PROBLEM DETAILS:
Transcribe exactly the span of lines that begins the records and ends with the line holding "This is the", both boundary lines included.

MATERIAL TO PROCESS:
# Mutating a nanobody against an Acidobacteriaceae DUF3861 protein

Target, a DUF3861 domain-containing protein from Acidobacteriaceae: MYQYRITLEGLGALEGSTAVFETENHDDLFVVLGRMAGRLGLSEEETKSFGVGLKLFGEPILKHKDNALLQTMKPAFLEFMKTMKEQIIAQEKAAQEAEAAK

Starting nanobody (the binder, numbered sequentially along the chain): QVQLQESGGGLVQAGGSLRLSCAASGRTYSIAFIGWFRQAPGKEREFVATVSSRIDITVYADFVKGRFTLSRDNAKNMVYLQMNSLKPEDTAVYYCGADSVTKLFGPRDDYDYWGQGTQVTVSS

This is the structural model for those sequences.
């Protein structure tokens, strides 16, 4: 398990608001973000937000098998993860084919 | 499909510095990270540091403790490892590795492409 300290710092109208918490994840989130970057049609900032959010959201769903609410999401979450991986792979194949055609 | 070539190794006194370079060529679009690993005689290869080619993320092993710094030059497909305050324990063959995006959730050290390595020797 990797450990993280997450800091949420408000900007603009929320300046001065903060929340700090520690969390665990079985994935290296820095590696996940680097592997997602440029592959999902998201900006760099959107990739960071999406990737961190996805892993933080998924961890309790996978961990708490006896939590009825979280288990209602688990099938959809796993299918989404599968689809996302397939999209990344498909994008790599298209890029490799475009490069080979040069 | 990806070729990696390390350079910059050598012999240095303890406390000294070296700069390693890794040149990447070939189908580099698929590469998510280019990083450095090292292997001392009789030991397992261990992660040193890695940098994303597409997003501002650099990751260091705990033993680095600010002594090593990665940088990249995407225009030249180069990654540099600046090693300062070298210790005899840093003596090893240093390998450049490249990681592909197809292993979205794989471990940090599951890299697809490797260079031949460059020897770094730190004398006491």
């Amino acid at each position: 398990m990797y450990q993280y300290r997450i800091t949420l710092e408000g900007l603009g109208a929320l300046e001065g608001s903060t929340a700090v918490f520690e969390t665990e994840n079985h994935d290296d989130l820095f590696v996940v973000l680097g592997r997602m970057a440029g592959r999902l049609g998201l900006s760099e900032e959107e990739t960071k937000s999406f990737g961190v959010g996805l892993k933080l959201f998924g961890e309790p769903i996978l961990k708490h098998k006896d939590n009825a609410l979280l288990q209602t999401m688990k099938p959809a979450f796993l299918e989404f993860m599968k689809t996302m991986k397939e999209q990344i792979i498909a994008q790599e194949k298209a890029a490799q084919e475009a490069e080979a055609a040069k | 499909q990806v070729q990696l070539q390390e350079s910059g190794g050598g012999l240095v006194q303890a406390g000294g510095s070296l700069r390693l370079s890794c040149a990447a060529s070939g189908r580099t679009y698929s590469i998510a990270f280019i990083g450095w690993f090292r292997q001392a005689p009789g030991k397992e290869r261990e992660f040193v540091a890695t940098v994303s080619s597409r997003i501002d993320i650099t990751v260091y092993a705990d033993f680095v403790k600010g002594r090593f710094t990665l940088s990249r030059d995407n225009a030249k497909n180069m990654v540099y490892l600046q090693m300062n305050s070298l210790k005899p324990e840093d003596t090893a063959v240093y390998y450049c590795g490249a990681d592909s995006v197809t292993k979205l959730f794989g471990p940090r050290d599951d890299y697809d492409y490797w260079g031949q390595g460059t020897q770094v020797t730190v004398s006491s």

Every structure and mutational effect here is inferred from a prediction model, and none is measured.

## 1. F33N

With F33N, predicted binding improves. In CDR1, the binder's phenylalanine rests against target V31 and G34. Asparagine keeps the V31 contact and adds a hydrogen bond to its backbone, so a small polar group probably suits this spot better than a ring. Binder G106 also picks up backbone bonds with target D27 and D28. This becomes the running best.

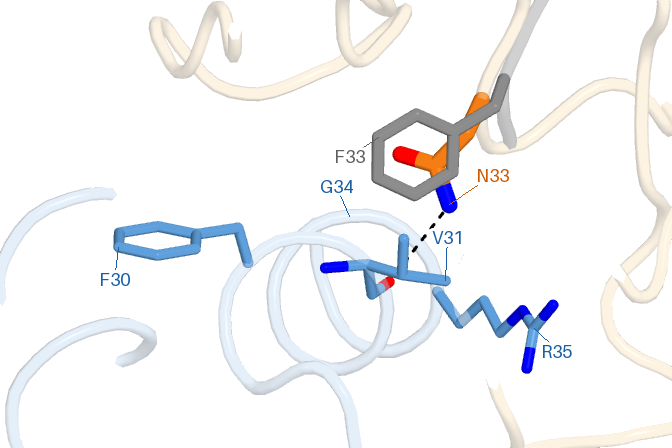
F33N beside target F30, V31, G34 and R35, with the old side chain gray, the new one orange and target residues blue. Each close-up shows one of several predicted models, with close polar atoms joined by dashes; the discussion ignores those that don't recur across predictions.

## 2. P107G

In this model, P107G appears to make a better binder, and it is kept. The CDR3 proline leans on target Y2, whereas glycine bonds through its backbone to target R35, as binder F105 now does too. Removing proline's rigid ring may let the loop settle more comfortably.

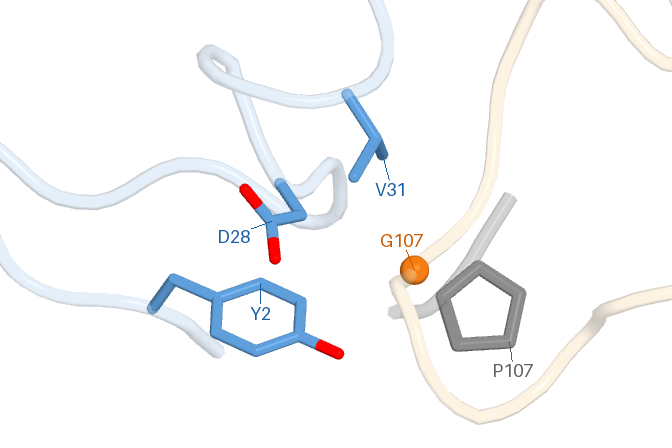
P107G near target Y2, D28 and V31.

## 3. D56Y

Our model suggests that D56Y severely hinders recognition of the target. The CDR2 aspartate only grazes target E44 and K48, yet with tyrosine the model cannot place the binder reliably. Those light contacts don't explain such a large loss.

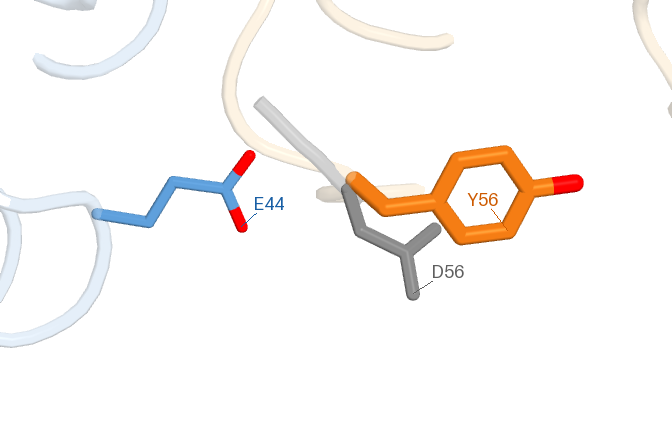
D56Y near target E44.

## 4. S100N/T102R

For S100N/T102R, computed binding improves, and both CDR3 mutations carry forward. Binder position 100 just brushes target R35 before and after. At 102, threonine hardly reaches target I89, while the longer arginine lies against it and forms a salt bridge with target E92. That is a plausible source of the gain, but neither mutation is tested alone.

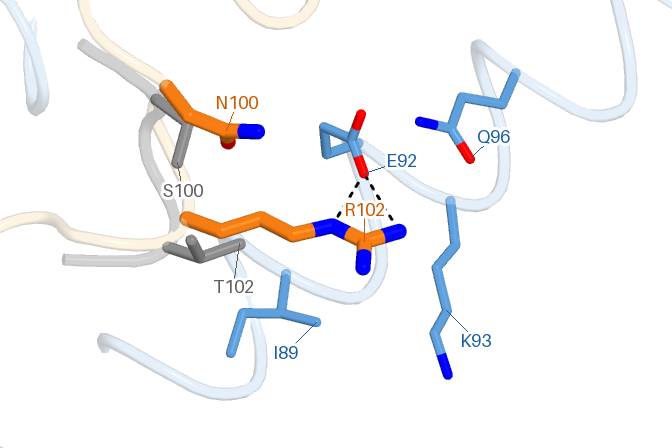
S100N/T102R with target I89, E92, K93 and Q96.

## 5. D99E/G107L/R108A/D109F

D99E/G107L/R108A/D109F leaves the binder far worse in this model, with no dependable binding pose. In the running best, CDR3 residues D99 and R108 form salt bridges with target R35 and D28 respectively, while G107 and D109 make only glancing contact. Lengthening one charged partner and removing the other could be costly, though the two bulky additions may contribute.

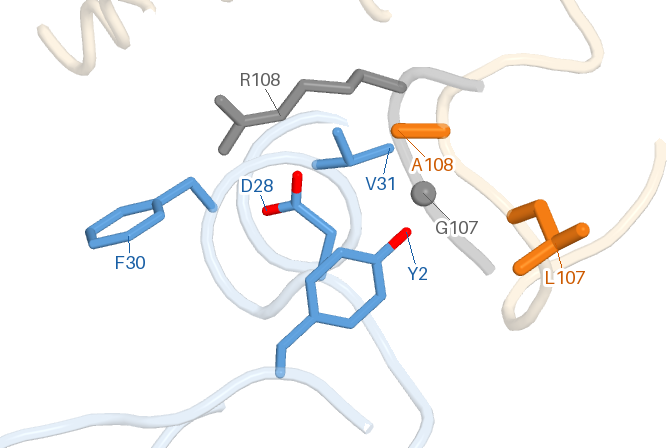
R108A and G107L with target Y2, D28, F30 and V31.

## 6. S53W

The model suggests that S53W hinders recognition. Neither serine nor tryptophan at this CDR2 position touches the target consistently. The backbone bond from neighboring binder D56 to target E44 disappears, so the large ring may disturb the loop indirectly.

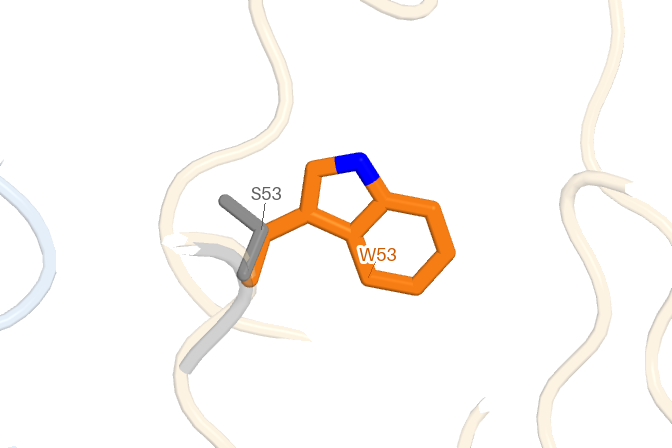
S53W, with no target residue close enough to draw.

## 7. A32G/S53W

COMPLETED TASK:
# Mutating a nanobody against an Acidobacteriaceae DUF3861 protein

Target, a DUF3861 domain-containing protein from Acidobacteriaceae: MYQYRITLEGLGALEGSTAVFETENHDDLFVVLGRMAGRLGLSEEETKSFGVGLKLFGEPILKHKDNALLQTMKPAFLEFMKTMKEQIIAQEKAAQEAEAAK

Starting nanobody (the binder, numbered sequentially along the chain): QVQLQESGGGLVQAGGSLRLSCAASGRTYSIAFIGWFRQAPGKEREFVATVSSRIDITVYADFVKGRFTLSRDNAKNMVYLQMNSLKPEDTAVYYCGADSVTKLFGPRDDYDYWGQGTQVTVSS

This is the structural model for those sequences.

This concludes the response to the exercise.